In the end, i didn't take up the temperature screening job because my mum's strongly against it. She thinks it's dangerous and to a certain extent, her points are valid. Hopefully, i can find a weekend part time sales job plus the IT fair. Then weekdays i can spend my time tuitioning my cousins.

I went JB with my family and we watched terminator salvation. i like those action packed shows that do not involve my brain. Only need to sit there and gawk. LOL! Didn't like the parts whereby marcus wright's face got ripped and revealed his steel robot structure underneath the human's skin. Yucks. Pretty face should be kept intact what...

You know what...it turns out my cousin may not be getting married to the Australian anymore. Apparently, they knew each other online but haven't met each other before... And don't know what happened, out of the blue, they talked about marriage. If i'm not wrong, my cousin is near 30. Not some juvenile, immature, childish kid. There he goes on treating marriage like masak masak... *faints*

It's unfathomable how people just know that they are right for each other? The situation is made more complicated due to the fact that they hadn't met each other, not even once and marriage is in their considerations.

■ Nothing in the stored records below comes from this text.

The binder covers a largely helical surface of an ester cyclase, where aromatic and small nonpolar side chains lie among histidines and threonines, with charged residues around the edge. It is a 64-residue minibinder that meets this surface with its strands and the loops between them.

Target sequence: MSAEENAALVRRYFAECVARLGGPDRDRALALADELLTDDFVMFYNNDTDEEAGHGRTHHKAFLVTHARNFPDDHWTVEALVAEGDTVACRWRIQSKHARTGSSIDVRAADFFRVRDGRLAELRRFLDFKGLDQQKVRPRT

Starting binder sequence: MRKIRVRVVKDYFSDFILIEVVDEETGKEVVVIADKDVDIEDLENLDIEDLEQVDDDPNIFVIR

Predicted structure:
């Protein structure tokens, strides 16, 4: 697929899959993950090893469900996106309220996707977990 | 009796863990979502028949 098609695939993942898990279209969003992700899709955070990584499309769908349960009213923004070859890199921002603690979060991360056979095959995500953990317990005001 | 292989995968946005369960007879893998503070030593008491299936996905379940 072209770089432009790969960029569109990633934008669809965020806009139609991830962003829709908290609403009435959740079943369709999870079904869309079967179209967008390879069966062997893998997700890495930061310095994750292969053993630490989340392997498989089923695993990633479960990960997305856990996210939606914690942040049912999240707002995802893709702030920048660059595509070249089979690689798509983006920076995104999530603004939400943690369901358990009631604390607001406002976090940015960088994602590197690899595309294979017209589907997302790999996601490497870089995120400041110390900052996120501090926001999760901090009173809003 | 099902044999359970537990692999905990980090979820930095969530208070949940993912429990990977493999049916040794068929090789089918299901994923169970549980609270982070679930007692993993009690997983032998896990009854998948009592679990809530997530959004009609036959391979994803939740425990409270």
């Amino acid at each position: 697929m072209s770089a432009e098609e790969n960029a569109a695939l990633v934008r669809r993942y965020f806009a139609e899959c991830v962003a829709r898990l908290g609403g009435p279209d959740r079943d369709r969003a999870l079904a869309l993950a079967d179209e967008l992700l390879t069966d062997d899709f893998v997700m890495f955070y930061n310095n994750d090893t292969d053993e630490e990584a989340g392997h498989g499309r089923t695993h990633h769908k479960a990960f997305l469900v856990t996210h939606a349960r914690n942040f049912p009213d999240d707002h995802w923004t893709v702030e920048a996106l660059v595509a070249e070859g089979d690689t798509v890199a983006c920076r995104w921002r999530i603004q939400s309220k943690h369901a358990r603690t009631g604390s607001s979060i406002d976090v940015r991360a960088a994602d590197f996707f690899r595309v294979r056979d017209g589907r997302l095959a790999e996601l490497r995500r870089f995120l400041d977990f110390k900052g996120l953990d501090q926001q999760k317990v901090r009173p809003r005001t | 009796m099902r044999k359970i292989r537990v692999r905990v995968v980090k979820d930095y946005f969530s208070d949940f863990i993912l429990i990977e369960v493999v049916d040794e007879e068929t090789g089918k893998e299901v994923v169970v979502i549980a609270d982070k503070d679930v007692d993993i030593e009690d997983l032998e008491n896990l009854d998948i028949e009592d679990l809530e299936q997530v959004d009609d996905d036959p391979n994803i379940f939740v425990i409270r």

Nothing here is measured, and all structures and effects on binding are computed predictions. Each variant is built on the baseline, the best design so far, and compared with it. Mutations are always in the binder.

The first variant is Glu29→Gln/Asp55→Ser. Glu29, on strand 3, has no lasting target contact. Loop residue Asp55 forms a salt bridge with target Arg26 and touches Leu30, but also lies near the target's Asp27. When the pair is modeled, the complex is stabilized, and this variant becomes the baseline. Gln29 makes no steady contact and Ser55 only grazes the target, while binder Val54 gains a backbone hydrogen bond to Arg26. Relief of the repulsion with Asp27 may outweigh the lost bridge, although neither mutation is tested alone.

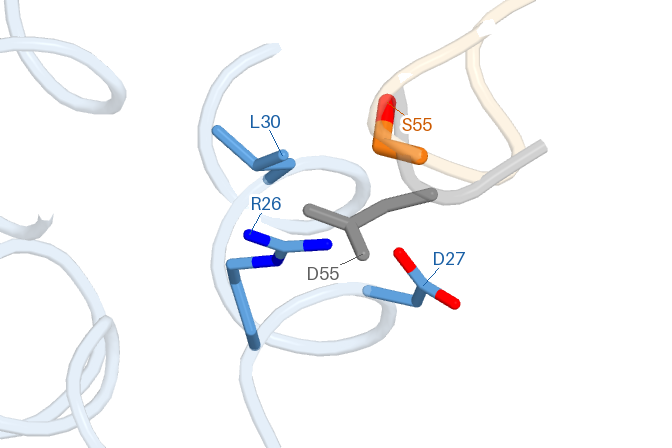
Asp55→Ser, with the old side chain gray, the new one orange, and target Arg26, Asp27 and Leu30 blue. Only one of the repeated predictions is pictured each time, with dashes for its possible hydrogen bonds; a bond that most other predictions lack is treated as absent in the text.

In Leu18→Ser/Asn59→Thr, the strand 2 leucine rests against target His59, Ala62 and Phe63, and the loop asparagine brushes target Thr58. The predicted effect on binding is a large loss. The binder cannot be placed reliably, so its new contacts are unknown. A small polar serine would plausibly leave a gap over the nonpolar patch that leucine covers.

I think even if i've been seeing someone for a period of time, i don't think i would even consider marriage. Not so soon, not so fast. Well... i was hoping perhaps i should just stay single for the rest of my life. haha! Maybe it's just me and all my over reactings.

and with the females in my house occasionally lamenting and complaining about the male species, marriage is definitely a subject worth lots of considerations...

I sense trouble brewing...

Hai... i long for a break at some island surrounded with spectacular beach.